WHAT THIS TASK INVOLVES>
How many lines in the data below include the word "partner"? Respond with the number, nothing more.

SUPPLIED MATERIAL>
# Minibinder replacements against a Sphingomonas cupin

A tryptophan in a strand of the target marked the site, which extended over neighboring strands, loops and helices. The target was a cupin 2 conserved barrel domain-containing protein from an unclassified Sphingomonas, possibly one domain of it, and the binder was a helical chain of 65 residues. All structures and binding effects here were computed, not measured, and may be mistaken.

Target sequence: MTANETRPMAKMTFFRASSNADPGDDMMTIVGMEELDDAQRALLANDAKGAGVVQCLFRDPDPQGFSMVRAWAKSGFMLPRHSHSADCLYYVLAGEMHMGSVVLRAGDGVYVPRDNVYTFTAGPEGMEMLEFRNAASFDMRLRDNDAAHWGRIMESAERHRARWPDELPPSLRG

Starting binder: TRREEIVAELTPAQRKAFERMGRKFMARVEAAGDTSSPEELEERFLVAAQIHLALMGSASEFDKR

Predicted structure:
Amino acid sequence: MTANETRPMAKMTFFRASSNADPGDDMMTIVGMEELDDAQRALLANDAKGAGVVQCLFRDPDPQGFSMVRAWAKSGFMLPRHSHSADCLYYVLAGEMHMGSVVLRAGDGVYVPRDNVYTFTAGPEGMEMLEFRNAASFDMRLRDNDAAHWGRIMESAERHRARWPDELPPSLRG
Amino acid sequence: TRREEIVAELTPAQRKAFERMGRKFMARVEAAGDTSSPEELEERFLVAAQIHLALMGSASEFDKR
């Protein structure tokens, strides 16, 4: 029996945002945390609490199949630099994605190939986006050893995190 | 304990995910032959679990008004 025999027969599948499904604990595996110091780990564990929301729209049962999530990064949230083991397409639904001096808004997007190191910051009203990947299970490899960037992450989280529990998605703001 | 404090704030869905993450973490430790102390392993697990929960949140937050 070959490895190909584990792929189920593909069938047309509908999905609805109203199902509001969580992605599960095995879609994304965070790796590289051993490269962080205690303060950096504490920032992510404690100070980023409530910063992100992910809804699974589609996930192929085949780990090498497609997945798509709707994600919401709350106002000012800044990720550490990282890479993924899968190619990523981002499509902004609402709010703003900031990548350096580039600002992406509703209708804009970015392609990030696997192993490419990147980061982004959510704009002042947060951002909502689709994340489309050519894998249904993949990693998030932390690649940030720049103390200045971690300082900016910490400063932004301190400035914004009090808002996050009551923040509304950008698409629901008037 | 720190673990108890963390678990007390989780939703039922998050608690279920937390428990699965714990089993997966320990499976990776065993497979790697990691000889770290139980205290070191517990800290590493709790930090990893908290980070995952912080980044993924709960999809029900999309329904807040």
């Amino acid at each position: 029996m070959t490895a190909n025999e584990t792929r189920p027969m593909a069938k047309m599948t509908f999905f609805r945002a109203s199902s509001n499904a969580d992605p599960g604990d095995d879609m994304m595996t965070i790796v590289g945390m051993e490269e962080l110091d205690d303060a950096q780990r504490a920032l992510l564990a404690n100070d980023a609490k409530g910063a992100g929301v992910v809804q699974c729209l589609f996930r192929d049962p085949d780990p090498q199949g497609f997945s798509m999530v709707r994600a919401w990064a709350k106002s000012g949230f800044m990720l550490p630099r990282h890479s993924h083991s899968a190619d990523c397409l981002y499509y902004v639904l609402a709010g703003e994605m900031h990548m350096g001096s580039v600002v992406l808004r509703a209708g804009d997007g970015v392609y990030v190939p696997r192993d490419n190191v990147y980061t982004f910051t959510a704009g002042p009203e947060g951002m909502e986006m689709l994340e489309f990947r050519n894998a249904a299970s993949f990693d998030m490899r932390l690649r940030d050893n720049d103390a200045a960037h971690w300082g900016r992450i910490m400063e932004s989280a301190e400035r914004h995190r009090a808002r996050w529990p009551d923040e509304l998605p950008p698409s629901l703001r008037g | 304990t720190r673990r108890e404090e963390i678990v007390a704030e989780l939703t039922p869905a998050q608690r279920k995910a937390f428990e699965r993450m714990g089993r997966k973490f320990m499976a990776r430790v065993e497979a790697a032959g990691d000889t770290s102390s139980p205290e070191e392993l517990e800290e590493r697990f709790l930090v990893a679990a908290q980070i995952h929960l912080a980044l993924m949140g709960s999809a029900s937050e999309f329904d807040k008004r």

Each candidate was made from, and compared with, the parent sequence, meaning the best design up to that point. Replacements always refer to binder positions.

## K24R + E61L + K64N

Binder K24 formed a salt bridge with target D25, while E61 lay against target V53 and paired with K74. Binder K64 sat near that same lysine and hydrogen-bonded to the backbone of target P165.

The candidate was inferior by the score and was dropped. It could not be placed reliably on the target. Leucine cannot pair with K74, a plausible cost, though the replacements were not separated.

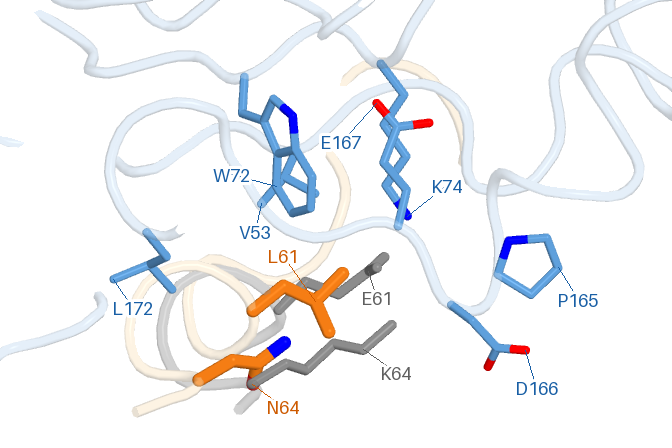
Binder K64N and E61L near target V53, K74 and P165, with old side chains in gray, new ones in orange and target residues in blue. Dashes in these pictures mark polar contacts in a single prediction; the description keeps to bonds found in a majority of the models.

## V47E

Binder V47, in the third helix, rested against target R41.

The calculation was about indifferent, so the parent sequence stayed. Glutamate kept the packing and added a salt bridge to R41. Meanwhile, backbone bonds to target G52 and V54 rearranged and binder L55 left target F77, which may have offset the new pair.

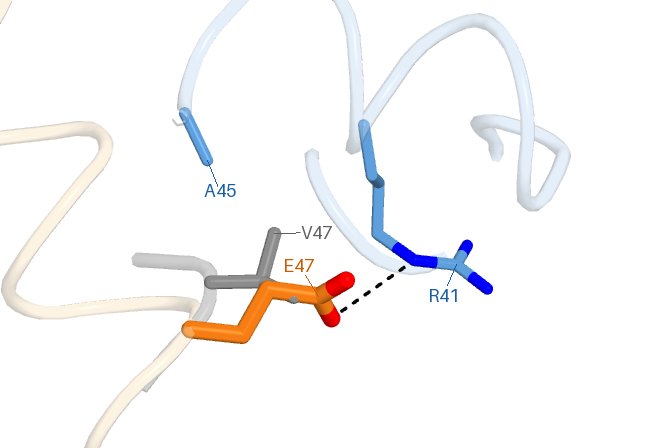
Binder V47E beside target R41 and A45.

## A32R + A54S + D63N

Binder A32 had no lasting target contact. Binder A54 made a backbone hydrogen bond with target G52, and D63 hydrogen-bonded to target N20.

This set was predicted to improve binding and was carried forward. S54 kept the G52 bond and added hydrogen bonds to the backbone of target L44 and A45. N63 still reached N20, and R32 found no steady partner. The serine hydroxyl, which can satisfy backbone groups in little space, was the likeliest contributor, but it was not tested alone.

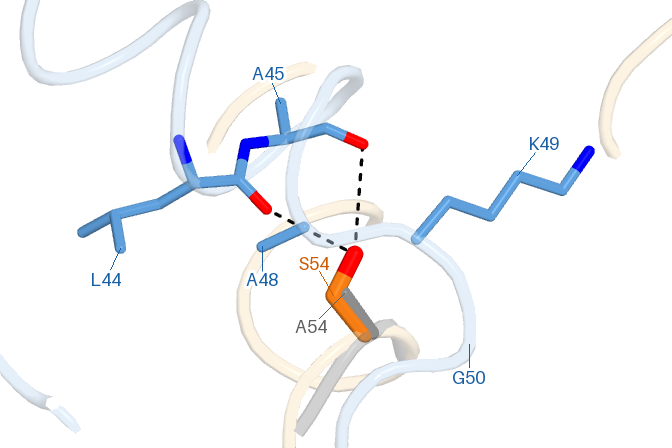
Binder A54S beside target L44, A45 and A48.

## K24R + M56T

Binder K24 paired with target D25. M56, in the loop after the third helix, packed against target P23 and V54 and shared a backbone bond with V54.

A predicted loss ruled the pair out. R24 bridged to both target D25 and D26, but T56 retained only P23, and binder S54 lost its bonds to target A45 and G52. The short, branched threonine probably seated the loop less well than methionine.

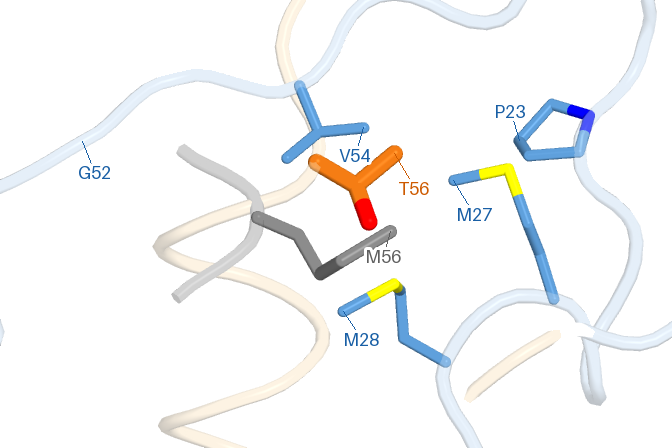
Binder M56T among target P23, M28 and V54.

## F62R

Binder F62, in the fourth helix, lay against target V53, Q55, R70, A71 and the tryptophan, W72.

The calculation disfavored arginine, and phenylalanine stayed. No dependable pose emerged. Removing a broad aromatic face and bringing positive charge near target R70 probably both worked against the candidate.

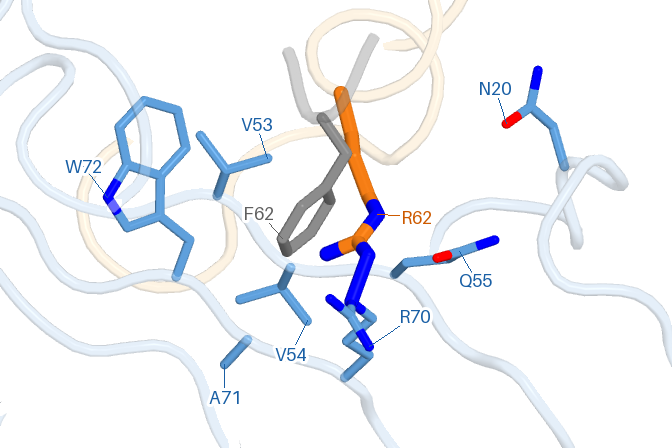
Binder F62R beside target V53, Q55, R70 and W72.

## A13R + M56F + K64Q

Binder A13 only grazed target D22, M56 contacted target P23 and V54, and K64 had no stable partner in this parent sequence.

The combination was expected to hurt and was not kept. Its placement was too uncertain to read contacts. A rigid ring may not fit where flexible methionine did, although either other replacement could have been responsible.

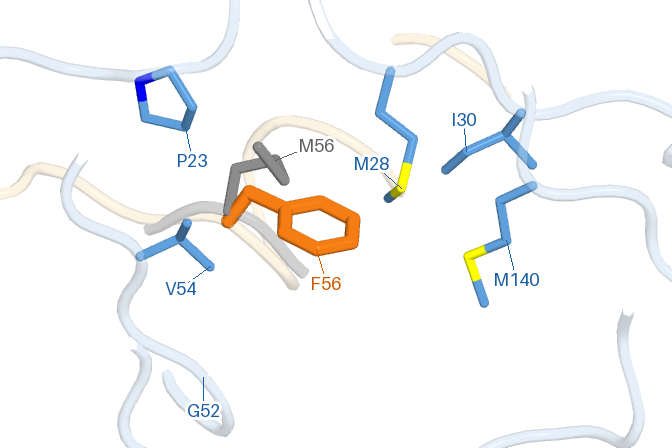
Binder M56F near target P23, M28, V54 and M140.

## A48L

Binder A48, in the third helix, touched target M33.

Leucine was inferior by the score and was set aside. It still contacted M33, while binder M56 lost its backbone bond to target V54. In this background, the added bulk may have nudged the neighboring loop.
==
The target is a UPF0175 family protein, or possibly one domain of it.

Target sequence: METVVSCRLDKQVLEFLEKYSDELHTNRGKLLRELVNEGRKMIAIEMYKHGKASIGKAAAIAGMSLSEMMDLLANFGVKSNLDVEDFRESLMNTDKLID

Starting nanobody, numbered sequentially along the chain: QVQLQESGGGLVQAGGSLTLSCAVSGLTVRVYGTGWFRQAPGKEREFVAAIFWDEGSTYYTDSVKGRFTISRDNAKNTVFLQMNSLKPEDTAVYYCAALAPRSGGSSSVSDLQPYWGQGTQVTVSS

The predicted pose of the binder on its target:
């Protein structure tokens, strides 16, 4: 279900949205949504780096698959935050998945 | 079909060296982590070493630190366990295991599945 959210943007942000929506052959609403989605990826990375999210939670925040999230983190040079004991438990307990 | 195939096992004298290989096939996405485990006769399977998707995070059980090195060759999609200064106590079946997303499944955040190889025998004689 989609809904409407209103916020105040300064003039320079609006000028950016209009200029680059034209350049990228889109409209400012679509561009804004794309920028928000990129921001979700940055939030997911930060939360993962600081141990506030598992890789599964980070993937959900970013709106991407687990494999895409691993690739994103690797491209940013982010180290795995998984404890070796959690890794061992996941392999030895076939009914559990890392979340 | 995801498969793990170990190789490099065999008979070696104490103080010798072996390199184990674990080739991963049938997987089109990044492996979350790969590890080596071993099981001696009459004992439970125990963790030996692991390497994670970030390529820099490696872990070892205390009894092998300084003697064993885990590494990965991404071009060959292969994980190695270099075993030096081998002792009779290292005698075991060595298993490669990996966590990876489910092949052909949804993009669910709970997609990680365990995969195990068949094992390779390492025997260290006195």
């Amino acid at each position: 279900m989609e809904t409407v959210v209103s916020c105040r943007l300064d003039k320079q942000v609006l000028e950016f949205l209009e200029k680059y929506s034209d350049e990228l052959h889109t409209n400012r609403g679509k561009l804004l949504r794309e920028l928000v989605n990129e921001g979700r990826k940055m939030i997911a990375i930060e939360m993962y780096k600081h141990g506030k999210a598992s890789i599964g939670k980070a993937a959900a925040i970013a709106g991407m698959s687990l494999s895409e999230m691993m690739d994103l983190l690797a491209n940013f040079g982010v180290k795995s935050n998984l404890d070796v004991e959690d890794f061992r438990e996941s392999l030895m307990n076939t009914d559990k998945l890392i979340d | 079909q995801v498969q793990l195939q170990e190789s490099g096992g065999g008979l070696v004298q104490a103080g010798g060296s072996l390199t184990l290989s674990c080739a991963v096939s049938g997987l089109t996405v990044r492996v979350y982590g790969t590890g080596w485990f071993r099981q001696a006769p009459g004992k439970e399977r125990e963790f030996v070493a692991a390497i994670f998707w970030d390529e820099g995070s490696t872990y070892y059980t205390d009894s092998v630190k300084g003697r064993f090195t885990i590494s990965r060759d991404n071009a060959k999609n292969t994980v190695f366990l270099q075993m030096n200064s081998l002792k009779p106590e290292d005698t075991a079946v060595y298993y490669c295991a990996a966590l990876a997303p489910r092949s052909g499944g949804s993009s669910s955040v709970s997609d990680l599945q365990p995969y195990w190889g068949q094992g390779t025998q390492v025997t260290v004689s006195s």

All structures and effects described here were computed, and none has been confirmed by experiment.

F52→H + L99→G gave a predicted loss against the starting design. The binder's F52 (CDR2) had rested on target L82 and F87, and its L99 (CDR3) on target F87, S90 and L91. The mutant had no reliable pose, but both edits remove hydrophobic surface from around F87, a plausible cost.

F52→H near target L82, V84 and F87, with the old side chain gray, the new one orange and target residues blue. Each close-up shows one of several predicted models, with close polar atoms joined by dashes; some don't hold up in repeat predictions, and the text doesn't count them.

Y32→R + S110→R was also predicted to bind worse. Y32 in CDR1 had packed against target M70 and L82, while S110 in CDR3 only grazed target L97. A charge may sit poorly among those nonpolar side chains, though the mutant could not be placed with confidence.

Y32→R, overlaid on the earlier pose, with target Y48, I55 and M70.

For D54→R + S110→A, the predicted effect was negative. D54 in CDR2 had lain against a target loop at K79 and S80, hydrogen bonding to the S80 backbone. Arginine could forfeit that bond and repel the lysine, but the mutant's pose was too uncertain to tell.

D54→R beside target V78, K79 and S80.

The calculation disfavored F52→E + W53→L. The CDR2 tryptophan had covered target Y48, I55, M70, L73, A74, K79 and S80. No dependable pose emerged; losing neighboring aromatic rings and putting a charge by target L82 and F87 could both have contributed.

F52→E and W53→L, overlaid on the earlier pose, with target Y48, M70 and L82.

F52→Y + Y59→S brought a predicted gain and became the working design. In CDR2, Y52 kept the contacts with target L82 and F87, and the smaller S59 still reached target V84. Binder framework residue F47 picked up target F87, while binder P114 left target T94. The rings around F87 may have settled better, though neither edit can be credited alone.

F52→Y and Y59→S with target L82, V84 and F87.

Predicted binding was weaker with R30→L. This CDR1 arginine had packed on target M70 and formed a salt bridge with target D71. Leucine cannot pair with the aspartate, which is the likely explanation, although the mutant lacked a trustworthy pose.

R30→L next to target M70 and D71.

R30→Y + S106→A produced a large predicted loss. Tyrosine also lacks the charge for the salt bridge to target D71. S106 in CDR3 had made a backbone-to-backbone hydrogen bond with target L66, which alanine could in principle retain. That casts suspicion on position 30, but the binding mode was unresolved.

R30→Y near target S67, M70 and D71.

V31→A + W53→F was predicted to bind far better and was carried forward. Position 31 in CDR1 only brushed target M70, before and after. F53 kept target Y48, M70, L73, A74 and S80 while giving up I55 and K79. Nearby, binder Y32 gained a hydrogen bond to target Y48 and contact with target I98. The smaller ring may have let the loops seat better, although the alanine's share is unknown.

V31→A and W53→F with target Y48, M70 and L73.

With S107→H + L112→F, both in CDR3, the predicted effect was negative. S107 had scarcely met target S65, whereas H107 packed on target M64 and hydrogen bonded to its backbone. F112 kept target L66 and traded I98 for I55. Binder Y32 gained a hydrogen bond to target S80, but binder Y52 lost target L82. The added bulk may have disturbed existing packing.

EXERCISE RESPONSE>
2